I due santi vengono festeggiati quel giorno anche perchè  questa data è legata all’antica festa romana dedicata al dio Quirino nella quale (in un tempio che si trovava sul monte del Quirinale) venivano celebrati i due gemelli Romolo e Remo, diventati protettori della città una volta ricongiunti in Cielo dopo la morte di entrambi (secondo Plutarco, Romolo venne ucciso da una congiura senatoriale). Papa Leone Magno, nel secolo V, rammentò come i due santi Pietro e Paolo meritassero più onore di Romolo e Remo, che erano stati esempio di rivalità fra popoli (romani e sabini) e di lotta fratricida, quindi i due martiri cristiani vennero eletti come veri pastori evangelici e degne colonne portanti della città, della quale sono entrambi patroni.

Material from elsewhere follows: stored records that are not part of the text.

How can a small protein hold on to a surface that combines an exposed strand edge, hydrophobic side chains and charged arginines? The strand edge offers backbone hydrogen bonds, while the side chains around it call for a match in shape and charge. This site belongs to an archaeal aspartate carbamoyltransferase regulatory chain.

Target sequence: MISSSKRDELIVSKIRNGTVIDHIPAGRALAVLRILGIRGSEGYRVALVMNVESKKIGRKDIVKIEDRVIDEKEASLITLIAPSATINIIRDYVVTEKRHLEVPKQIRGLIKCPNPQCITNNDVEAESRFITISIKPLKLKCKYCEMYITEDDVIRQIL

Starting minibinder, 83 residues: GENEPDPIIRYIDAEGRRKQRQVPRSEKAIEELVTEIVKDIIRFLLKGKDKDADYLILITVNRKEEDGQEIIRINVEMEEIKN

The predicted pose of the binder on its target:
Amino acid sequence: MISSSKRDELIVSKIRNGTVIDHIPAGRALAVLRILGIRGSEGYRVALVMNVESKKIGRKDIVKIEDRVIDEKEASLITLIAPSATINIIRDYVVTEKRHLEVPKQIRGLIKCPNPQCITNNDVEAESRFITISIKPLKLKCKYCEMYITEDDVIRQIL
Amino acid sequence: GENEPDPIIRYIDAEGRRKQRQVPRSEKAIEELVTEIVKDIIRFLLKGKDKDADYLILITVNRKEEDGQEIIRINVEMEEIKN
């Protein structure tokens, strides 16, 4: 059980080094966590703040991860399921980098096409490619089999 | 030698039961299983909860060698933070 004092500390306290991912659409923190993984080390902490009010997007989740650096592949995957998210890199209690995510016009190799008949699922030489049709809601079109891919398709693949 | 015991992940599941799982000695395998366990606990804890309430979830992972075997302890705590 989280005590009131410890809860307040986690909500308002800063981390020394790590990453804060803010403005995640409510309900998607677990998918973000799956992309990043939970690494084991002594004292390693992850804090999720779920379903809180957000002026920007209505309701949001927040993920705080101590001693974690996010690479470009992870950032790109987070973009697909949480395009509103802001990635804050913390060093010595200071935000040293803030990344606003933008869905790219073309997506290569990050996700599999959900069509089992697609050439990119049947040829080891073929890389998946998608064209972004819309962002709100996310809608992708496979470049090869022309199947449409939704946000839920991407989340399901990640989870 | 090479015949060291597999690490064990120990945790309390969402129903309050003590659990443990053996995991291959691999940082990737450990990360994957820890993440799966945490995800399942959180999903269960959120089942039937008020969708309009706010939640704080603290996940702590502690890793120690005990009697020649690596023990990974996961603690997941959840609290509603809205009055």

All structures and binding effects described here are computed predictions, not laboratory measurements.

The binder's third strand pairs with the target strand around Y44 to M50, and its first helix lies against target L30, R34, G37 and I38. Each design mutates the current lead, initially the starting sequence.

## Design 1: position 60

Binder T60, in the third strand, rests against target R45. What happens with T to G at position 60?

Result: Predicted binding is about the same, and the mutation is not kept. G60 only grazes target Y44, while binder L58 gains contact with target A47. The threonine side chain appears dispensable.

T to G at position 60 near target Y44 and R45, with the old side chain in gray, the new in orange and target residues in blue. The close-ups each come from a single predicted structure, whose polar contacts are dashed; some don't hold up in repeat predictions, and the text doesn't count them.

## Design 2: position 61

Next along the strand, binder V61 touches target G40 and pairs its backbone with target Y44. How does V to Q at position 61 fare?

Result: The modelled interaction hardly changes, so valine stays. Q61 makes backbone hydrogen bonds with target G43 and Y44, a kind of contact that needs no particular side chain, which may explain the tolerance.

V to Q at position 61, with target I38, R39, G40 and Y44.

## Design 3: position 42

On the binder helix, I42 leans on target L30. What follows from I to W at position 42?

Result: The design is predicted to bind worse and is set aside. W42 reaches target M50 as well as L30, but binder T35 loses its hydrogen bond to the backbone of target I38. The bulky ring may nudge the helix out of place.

Fin dal 258 alcuni vescovi della città il 29 giugno indossano il pallio, una specie di sciarpa di lana bianca che rappresentava l’unione fra la chiesa universale e quelle locali. Quel giorno il Papa bacia il piede della statua bronzea di San Pietro (opera di Arnolfo di Cambio) che si trova all’interno della basilica di San Pietro, e che in questa ricorrenza viene vestita col piviale rosso, ovvero col mantello da pontefice. Già dal pomeriggio del 28 giugno si svolge invece in piazza San Pietro e dintorni l’infiorata, una tradizione che ha quattrocento anni di storia ed in base alla quale fiorai provenienti da ogni parte del mondo compongono suggestivi ed elaborati quadri floreali con disparate tematiche.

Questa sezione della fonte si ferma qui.